#### GIVEN ENTRIES
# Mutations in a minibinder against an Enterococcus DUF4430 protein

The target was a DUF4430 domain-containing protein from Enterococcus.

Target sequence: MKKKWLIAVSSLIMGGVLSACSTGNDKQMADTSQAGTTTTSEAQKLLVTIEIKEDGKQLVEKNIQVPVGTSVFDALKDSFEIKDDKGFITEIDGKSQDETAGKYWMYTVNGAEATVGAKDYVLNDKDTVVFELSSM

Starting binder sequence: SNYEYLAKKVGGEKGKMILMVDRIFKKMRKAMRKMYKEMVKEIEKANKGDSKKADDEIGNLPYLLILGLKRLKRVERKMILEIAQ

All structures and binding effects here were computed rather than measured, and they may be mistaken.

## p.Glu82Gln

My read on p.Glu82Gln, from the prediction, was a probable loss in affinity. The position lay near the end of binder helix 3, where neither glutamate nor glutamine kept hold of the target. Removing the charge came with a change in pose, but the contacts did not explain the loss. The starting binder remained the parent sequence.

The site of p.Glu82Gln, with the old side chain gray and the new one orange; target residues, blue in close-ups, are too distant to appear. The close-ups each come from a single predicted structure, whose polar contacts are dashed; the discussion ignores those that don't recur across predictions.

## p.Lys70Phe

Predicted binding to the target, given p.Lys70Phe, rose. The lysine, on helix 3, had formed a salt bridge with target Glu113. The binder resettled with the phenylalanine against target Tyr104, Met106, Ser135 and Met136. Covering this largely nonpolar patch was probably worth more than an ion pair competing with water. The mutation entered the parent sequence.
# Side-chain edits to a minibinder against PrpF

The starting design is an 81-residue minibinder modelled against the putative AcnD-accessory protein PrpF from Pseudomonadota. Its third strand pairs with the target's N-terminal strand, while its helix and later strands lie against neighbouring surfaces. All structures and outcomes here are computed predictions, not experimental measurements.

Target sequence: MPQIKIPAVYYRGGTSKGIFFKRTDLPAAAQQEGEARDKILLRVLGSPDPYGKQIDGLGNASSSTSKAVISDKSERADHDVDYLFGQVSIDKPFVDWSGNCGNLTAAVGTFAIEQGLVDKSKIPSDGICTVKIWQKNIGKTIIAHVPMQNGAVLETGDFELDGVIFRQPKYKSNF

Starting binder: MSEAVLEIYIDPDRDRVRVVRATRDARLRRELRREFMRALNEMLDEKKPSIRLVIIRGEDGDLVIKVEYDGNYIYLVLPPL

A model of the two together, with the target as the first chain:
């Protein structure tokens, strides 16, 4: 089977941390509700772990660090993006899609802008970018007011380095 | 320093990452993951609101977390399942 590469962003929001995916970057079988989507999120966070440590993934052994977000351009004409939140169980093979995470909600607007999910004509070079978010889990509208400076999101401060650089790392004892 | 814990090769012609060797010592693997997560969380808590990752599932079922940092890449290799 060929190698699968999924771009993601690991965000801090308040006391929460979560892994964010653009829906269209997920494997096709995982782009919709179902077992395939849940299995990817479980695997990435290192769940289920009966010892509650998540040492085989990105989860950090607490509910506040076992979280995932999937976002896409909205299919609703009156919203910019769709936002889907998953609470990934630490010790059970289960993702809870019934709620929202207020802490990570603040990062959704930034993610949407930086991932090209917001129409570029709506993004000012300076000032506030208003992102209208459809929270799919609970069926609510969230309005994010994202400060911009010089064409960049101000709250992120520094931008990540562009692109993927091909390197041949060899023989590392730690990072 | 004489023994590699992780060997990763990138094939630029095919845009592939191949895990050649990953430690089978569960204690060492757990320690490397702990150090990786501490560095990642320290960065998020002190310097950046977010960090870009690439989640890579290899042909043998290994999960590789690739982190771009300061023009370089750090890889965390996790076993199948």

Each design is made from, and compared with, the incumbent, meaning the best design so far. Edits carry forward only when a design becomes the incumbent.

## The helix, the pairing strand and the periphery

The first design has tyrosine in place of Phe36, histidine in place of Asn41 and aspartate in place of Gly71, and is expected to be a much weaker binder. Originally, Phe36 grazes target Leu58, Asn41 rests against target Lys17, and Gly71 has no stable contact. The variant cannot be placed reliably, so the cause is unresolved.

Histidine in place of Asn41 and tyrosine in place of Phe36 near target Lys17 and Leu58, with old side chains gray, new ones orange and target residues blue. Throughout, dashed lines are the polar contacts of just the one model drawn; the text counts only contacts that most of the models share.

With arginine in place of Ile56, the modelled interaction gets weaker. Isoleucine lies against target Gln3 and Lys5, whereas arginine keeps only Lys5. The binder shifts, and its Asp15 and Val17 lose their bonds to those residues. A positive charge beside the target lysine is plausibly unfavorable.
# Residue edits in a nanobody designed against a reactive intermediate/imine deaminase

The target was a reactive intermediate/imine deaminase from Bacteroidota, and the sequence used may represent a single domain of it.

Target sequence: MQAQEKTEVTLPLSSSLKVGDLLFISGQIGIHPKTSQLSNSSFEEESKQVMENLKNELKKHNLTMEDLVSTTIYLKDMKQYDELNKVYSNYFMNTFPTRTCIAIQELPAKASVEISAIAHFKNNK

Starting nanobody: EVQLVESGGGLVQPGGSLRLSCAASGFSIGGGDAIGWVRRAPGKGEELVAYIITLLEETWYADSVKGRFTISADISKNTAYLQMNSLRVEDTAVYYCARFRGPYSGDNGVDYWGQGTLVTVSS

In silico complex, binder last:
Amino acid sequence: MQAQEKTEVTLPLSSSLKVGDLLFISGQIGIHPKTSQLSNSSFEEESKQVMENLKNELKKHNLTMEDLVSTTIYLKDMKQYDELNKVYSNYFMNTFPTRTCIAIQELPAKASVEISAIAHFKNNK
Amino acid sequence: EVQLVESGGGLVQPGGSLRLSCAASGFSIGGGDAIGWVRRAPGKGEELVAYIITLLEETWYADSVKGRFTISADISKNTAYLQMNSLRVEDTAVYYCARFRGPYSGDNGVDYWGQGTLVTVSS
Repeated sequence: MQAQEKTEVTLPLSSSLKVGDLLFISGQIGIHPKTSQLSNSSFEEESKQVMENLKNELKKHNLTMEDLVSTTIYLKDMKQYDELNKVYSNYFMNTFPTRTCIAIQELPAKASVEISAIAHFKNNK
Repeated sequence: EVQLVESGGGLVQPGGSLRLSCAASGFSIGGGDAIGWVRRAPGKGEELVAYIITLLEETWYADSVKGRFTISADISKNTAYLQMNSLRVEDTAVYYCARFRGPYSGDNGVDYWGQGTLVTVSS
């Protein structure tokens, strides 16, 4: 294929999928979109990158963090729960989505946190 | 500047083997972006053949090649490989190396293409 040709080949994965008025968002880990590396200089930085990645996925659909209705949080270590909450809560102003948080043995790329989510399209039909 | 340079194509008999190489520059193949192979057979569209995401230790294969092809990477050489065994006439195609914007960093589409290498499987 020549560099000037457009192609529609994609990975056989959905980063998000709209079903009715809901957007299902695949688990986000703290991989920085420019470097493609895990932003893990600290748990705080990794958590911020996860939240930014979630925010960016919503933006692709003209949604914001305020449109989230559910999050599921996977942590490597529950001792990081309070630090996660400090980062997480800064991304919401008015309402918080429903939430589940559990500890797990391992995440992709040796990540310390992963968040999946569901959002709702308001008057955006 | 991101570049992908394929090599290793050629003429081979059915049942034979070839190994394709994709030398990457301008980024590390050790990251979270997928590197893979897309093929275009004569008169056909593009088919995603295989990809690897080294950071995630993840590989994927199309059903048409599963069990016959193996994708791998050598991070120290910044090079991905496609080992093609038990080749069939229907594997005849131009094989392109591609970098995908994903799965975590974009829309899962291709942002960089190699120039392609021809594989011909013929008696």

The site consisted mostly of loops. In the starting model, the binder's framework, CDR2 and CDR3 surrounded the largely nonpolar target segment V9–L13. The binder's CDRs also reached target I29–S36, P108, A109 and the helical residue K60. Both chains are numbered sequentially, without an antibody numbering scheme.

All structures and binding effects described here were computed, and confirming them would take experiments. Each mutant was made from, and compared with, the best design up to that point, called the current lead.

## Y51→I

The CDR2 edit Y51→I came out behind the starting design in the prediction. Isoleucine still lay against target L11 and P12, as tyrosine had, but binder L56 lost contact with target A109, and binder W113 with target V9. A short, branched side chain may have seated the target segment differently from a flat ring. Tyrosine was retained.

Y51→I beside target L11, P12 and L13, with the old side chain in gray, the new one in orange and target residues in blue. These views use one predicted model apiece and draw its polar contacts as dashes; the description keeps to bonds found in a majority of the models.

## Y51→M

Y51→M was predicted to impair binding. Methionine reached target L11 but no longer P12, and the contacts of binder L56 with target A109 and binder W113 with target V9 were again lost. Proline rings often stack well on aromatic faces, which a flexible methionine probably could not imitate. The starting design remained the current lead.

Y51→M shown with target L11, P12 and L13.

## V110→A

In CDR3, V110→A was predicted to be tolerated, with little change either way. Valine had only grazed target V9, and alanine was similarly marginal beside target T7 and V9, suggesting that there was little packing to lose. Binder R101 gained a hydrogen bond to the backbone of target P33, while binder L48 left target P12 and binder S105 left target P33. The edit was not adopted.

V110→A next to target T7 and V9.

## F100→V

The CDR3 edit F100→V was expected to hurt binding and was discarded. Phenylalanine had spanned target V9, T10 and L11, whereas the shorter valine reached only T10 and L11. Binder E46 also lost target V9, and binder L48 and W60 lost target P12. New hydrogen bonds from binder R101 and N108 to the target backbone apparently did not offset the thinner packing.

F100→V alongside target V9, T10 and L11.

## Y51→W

#### TASK PROMPT
The answer must consist of every line from the records above that holds "first".

#### YOUR RESPONSE
A model of the two together, with the target as the first chain:
The first design has tyrosine in place of Phe36, histidine in place of Asn41 and aspartate in place of Gly71, and is expected to be a much weaker binder. Originally, Phe36 grazes target Leu58, Asn41 rests against target Lys17, and Gly71 has no stable contact. The variant cannot be placed reliably, so the cause is unresolved.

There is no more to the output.